Keep Showing Up: Building a Consistent Thought Leadership Practice

In an ongoing attempt to spend less time on my phone, I’ve been doing some Internet Experiments.

Namely, a month ago, I deleted Instagram (my #1 time-sucking app) from my phone. Instagram was the only personal social media I had left. I stopped using Facebook years ago. I left Twitter when the Elon sagas started. But there was still a lot of content I thoroughly enjoyed on Instagram: pictures of my friends and their kids, useful parenting ideas, cooking inspiration, politics, news, and culture updates that made me feel like I knew what was going on in the world, and some of my niche interests like DIY home projects. But I didn’t like how addicted I felt to Instagram, and I wasn’t actually staying in touch with my friends there — we were just liking each other’s photos and sharing a tiny, edited views of our lives.

And here was a bigger problem: the ads were bumming me out. As an unavoidable side effect of using Instagram, I saw many ads every day about how I should fix my almost-forty-year-old skin, face, and body…and things I could buy to be better, shinier, and happier (spliced in quick succession between all of the things I liked seeing, listed above). Updating my ad preferences (fewer weight loss and anti-aging ads, please) had zero effect. I hated the way those ads made me feel.
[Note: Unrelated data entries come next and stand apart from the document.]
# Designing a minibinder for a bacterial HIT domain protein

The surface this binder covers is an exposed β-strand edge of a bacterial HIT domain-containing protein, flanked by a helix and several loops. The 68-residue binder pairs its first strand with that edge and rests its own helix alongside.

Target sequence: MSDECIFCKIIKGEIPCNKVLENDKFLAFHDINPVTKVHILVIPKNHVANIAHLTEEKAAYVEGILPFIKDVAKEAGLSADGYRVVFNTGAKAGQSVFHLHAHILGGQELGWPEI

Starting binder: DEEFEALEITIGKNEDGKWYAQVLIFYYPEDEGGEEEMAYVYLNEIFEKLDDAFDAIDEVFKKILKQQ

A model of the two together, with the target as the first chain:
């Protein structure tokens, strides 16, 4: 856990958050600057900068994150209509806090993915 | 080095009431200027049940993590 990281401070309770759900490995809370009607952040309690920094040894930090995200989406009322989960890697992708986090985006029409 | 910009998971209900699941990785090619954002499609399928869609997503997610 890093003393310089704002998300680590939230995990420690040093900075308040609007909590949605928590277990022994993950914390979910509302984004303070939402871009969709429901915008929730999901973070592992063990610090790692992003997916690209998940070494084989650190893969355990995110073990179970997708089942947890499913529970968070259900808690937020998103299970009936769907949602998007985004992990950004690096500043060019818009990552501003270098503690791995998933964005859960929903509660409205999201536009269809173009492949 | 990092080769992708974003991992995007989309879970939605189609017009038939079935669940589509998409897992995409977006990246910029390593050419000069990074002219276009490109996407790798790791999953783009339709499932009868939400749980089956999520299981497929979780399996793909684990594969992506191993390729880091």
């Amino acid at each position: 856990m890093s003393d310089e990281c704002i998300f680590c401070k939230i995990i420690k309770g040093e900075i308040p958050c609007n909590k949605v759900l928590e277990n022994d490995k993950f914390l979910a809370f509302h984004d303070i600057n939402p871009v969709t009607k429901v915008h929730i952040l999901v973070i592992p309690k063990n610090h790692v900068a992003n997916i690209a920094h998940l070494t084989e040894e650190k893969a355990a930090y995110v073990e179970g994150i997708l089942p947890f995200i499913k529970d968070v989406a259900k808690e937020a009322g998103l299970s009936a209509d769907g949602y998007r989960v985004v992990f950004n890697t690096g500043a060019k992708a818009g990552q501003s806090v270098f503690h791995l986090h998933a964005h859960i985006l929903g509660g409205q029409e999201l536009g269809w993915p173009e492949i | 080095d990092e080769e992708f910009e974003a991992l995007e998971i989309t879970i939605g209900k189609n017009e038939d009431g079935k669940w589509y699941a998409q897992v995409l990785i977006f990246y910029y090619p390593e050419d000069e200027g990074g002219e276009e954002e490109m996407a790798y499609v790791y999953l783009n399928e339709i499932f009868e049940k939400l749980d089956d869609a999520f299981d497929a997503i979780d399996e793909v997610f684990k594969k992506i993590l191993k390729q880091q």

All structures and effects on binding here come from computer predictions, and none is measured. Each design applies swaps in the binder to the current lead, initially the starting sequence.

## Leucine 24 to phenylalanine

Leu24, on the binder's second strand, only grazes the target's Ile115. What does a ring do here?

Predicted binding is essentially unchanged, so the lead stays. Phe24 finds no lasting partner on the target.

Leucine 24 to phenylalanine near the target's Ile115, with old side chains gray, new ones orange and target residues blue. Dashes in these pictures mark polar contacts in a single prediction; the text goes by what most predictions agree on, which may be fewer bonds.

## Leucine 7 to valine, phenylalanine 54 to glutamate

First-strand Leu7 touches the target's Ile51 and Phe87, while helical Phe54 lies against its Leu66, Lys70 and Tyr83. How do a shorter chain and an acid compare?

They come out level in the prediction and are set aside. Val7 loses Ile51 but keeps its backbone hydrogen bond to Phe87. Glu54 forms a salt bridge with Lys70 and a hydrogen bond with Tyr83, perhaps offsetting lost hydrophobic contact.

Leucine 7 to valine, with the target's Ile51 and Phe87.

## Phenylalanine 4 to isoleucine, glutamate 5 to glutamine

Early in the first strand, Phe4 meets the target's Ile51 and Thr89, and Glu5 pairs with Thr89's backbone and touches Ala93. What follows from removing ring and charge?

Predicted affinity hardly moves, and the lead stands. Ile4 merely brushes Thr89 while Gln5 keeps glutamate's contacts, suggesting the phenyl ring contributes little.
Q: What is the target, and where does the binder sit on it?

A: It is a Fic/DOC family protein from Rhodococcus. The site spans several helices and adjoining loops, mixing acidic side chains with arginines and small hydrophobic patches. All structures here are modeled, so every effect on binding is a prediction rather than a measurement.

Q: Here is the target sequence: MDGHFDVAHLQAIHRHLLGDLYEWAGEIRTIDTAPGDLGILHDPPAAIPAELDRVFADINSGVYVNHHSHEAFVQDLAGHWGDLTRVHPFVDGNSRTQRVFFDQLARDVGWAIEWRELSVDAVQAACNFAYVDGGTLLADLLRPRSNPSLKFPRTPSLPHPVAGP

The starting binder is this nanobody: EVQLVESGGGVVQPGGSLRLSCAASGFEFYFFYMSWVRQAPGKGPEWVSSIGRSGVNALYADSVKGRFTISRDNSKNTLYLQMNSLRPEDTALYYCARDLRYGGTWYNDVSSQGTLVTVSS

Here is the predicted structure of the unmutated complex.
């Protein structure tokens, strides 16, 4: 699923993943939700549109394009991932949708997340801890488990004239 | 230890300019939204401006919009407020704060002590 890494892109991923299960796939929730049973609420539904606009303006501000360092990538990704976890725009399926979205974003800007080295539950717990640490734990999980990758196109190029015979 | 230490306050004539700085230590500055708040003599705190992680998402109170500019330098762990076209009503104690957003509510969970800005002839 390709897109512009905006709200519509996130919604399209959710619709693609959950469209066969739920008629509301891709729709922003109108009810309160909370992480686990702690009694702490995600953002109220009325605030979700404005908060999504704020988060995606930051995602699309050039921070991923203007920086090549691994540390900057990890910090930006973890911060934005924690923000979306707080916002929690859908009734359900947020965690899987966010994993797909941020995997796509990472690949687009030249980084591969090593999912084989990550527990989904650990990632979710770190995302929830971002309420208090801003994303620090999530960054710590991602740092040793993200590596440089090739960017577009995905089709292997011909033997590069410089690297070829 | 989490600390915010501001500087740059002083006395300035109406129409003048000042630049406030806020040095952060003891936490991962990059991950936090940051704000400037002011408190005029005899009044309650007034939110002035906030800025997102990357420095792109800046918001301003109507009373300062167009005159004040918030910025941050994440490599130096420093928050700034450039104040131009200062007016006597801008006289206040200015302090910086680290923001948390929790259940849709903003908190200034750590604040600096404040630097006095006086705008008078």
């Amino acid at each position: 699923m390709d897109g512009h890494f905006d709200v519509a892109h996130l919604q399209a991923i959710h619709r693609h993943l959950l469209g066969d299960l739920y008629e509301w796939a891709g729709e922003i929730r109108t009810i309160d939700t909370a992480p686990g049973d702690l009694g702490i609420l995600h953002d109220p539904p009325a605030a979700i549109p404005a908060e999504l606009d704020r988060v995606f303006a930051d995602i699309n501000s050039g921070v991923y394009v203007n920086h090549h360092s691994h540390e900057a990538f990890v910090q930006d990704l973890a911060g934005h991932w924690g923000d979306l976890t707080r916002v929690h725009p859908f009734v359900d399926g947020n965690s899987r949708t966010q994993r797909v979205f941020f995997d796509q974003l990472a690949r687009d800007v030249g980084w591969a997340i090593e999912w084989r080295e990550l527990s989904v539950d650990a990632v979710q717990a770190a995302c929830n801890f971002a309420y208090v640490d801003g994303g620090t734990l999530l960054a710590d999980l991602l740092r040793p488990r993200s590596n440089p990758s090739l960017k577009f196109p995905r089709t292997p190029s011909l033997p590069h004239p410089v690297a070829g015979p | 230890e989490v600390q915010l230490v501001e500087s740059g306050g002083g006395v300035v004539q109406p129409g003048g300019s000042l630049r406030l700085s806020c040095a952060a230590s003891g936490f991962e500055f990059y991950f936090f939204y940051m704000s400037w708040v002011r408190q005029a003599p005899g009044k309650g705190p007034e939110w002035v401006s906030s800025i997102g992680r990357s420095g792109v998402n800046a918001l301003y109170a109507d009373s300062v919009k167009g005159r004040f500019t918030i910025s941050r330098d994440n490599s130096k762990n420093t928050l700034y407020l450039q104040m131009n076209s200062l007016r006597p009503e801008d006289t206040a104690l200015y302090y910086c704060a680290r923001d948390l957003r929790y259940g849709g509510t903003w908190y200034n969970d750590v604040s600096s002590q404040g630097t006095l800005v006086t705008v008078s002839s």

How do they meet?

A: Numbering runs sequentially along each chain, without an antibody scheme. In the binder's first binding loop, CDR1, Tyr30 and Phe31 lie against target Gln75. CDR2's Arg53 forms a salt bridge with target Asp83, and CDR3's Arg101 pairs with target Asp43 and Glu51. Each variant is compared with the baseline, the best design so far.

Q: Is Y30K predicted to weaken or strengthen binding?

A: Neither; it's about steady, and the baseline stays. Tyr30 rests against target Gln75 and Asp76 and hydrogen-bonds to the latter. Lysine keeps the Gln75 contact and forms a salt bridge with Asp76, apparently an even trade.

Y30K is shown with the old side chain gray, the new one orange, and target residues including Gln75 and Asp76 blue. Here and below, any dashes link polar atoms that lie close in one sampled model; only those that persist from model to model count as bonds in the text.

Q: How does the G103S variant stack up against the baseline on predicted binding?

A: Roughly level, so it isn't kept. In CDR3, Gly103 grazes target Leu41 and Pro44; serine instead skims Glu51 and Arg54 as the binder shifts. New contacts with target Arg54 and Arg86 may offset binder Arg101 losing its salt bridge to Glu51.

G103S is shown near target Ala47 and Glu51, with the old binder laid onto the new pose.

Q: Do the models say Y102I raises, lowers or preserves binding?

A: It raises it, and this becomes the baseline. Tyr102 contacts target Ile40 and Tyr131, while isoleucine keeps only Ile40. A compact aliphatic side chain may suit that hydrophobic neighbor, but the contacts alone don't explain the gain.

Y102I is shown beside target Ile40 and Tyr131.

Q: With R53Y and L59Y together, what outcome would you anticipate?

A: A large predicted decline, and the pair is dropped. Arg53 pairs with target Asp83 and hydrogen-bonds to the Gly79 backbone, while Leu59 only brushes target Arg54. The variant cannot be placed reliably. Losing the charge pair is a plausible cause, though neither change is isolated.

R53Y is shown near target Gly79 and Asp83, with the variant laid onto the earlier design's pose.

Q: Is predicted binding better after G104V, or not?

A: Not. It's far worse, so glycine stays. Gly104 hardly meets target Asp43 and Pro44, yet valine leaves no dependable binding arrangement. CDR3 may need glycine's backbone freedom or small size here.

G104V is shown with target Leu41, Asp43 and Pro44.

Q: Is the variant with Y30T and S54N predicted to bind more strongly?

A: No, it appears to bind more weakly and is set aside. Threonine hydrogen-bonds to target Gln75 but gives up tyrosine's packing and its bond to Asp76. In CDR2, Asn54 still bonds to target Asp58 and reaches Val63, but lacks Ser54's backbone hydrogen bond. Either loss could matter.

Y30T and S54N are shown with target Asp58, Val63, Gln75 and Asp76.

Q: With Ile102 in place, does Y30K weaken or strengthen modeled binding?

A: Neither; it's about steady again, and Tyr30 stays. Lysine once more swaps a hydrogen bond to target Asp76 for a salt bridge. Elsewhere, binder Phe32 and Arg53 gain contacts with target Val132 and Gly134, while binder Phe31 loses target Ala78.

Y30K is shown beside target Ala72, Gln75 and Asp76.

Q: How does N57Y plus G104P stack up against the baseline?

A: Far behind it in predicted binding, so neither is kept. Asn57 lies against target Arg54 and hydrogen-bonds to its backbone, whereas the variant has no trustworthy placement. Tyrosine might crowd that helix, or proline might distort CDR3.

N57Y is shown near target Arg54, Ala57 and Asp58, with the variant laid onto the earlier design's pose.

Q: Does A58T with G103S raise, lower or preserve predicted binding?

When I considered my next move, I was encouraged by other people’s conversations about deleting social media. (Here’s what I read: 6 Things I Learned from a Year Without Facebook and Instagram by Lindsey Pollak; Ten Arguments for Deleting Your Social Media Accounts Right Now by Jaron Lanier and this GQ interview with Jaron – found via the podcast A Thing or Two).

When I realized that I couldn’t get the content I liked without also seeing all the ads I didn’t like, I deleted the app.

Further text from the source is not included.